TASK DIRECTIONS>
The lines to repeat are those below from the one containing "# A minibinder" down to the one containing "Structure prediction before", both included; reproduce them exactly and nothing else.

○ ○ ○ ○ ○ ○ ○

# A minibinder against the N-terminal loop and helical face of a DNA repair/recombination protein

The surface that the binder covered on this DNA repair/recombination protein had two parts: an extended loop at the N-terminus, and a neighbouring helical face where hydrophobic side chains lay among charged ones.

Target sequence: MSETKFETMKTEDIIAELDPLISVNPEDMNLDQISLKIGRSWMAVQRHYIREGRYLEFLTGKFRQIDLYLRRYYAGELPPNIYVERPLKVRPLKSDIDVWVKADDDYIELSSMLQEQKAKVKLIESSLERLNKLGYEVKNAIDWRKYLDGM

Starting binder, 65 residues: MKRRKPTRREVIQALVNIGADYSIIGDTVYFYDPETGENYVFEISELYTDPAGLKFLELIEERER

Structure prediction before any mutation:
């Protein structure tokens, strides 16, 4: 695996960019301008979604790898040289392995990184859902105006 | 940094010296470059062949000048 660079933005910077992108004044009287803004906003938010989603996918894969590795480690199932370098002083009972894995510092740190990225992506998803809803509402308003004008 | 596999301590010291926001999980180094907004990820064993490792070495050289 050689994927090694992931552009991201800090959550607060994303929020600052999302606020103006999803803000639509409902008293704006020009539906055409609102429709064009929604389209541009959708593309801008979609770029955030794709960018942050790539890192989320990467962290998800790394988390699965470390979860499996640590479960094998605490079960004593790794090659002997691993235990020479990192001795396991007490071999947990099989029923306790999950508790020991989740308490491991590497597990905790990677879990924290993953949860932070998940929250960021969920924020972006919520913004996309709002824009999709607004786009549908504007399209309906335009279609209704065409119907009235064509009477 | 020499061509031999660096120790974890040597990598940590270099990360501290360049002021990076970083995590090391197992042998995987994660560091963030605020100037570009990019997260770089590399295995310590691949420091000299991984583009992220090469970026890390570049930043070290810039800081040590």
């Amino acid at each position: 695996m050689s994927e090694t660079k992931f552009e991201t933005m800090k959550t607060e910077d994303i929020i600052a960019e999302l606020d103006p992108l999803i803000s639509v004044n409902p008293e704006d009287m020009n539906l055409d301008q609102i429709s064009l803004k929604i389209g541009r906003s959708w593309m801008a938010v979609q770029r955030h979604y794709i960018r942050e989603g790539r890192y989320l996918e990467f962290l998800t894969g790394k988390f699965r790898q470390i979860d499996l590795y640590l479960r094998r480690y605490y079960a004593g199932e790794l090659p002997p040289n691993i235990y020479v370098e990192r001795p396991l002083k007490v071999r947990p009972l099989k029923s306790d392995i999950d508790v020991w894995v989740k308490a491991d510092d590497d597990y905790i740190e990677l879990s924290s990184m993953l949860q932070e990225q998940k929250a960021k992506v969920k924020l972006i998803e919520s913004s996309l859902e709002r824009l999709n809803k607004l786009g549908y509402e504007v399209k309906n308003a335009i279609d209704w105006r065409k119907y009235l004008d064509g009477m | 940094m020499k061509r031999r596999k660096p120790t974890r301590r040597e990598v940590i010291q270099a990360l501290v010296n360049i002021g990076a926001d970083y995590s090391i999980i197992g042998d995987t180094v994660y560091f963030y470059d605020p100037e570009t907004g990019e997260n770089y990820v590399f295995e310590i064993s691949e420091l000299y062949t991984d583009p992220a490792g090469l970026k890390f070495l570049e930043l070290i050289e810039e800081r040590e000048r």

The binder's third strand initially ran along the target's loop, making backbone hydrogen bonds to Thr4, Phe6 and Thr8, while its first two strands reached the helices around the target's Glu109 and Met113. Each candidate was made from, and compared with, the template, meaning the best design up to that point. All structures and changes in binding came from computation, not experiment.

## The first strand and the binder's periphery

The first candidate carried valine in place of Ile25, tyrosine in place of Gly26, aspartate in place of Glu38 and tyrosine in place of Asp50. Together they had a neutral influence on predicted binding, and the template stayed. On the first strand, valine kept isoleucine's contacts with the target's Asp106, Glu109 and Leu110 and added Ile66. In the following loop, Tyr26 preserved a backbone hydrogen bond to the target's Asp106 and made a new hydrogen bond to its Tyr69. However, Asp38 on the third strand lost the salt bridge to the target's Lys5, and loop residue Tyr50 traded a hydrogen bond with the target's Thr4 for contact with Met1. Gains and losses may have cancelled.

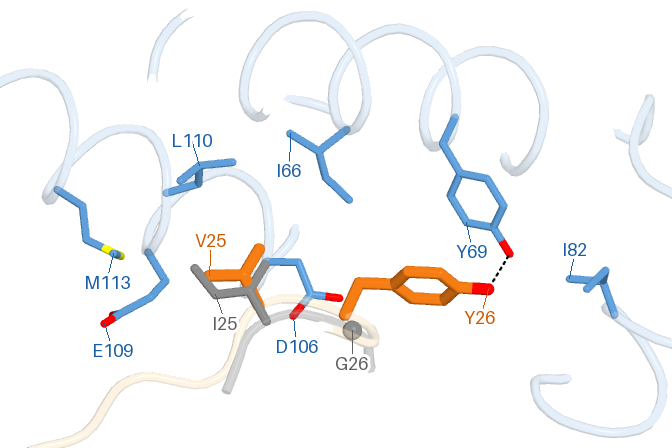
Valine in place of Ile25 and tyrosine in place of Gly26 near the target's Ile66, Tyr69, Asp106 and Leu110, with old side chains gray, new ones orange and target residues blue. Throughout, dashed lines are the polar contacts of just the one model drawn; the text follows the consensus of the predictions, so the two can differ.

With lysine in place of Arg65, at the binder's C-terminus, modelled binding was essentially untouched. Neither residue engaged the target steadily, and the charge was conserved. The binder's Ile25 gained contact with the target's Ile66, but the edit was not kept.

○ ○ ○ ○ ○ ○ ○

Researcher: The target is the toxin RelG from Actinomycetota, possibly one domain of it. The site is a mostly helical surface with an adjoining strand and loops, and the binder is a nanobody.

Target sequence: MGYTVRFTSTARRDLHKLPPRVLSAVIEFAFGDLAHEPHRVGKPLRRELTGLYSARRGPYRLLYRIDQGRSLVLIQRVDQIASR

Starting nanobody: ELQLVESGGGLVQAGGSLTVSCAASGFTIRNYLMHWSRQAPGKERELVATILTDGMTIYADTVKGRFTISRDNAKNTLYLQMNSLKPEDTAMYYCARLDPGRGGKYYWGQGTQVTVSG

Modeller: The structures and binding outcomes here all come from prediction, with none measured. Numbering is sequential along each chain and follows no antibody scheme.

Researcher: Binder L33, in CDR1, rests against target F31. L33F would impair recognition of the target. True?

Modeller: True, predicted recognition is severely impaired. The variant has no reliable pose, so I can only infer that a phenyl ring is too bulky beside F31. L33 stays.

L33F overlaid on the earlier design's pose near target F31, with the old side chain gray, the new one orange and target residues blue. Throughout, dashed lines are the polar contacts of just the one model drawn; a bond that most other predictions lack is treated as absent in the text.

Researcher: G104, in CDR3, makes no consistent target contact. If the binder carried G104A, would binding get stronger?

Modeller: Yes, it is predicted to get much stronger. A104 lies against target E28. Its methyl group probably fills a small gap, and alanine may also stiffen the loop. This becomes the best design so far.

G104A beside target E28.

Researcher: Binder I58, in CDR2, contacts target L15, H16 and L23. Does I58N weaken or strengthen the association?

○ ○ ○ ○ ○ ○ ○

COMPLETED EXERCISE>
# A minibinder against the N-terminal loop and helical face of a DNA repair/recombination protein

The surface that the binder covered on this DNA repair/recombination protein had two parts: an extended loop at the N-terminus, and a neighbouring helical face where hydrophobic side chains lay among charged ones.

Target sequence: MSETKFETMKTEDIIAELDPLISVNPEDMNLDQISLKIGRSWMAVQRHYIREGRYLEFLTGKFRQIDLYLRRYYAGELPPNIYVERPLKVRPLKSDIDVWVKADDDYIELSSMLQEQKAKVKLIESSLERLNKLGYEVKNAIDWRKYLDGM

Starting binder, 65 residues: MKRRKPTRREVIQALVNIGADYSIIGDTVYFYDPETGENYVFEISELYTDPAGLKFLELIEERER

Structure prediction before any mutation:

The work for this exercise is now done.